Records contained in a dataset:
────────────────────────────────────────
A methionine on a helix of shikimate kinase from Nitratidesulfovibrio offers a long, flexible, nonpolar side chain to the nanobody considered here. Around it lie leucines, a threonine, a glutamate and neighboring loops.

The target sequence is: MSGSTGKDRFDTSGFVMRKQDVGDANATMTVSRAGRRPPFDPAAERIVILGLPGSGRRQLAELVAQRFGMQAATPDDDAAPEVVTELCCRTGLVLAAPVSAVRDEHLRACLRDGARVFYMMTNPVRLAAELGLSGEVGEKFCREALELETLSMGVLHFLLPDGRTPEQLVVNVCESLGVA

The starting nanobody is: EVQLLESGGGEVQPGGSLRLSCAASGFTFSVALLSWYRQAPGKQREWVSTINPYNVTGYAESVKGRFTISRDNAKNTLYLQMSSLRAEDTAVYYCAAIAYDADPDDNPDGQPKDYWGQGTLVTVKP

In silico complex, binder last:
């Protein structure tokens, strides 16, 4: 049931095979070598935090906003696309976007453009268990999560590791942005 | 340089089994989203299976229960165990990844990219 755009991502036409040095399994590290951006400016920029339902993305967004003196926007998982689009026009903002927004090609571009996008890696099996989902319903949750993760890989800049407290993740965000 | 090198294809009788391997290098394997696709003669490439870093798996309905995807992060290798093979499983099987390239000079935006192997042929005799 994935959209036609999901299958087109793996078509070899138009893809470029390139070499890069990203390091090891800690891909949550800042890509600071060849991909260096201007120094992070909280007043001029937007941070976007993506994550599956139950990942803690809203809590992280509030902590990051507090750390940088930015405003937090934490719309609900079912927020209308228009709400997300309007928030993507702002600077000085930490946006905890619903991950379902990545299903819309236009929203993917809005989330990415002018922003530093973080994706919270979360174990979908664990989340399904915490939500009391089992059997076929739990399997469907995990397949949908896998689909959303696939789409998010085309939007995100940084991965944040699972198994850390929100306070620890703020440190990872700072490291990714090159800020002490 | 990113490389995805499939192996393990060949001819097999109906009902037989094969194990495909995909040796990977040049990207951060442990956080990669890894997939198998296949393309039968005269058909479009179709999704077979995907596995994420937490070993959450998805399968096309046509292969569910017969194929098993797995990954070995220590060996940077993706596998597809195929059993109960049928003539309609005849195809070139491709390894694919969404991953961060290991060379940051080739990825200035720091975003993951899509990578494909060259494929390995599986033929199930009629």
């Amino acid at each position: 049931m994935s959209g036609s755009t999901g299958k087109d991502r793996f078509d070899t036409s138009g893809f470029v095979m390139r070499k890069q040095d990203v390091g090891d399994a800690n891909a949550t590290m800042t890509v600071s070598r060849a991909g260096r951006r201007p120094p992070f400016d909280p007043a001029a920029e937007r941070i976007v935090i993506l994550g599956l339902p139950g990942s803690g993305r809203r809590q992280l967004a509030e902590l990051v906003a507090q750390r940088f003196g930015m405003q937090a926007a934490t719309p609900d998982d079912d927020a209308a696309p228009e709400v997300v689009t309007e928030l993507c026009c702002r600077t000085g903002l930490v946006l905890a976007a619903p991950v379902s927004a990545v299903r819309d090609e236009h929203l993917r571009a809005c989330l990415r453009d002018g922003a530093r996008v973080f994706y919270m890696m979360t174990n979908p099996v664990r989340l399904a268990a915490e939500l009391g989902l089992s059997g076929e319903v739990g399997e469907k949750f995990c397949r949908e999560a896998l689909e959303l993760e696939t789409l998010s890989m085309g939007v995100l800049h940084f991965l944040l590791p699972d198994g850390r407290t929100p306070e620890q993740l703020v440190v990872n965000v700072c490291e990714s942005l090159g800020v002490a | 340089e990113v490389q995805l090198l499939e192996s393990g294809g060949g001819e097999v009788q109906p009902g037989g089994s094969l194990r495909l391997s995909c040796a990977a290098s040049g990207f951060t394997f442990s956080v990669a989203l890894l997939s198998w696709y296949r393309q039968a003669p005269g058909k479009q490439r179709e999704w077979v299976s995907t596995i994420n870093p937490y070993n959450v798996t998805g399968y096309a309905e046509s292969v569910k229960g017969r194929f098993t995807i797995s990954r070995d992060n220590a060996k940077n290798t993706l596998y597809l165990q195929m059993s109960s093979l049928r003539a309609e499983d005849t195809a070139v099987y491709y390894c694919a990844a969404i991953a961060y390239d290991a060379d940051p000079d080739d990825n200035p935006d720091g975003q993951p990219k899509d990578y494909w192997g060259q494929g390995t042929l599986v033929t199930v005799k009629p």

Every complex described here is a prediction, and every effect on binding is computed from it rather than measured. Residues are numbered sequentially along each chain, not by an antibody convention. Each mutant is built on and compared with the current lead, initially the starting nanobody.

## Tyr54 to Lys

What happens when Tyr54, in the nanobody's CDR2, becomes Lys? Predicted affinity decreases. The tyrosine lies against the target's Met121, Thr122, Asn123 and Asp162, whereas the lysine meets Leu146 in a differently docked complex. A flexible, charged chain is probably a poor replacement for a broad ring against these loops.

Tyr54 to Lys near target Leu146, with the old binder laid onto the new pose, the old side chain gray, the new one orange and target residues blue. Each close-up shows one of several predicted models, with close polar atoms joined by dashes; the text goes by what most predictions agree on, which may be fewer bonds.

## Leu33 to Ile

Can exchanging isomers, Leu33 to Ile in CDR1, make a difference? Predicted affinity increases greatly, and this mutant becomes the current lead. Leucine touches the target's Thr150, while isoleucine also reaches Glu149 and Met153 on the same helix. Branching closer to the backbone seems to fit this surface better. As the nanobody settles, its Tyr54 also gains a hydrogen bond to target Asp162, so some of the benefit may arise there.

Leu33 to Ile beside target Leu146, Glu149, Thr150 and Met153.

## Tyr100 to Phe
────────────────────────────────────────
REQUIRED ACTION. When you reach the line containing "Every complex described" in the data above, start copying exactly, and stop after the line containing "Can exchanging isomers, Leu33".

RESPONSE TO THIS TASK.
Every complex described here is a prediction, and every effect on binding is computed from it rather than measured. Residues are numbered sequentially along each chain, not by an antibody convention. Each mutant is built on and compared with the current lead, initially the starting nanobody.

## Tyr54 to Lys

What happens when Tyr54, in the nanobody's CDR2, becomes Lys? Predicted affinity decreases. The tyrosine lies against the target's Met121, Thr122, Asn123 and Asp162, whereas the lysine meets Leu146 in a differently docked complex. A flexible, charged chain is probably a poor replacement for a broad ring against these loops.

Tyr54 to Lys near target Leu146, with the old binder laid onto the new pose, the old side chain gray, the new one orange and target residues blue. Each close-up shows one of several predicted models, with close polar atoms joined by dashes; the text goes by what most predictions agree on, which may be fewer bonds.

## Leu33 to Ile

Can exchanging isomers, Leu33 to Ile in CDR1, make a difference? Predicted affinity increases greatly, and this mutant becomes the current lead. Leucine touches the target's Thr150, while isoleucine also reaches Glu149 and Met153 on the same helix. Branching closer to the backbone seems to fit this surface better. As the nanobody settles, its Tyr54 also gains a hydrogen bond to target Asp162, so some of the benefit may arise there.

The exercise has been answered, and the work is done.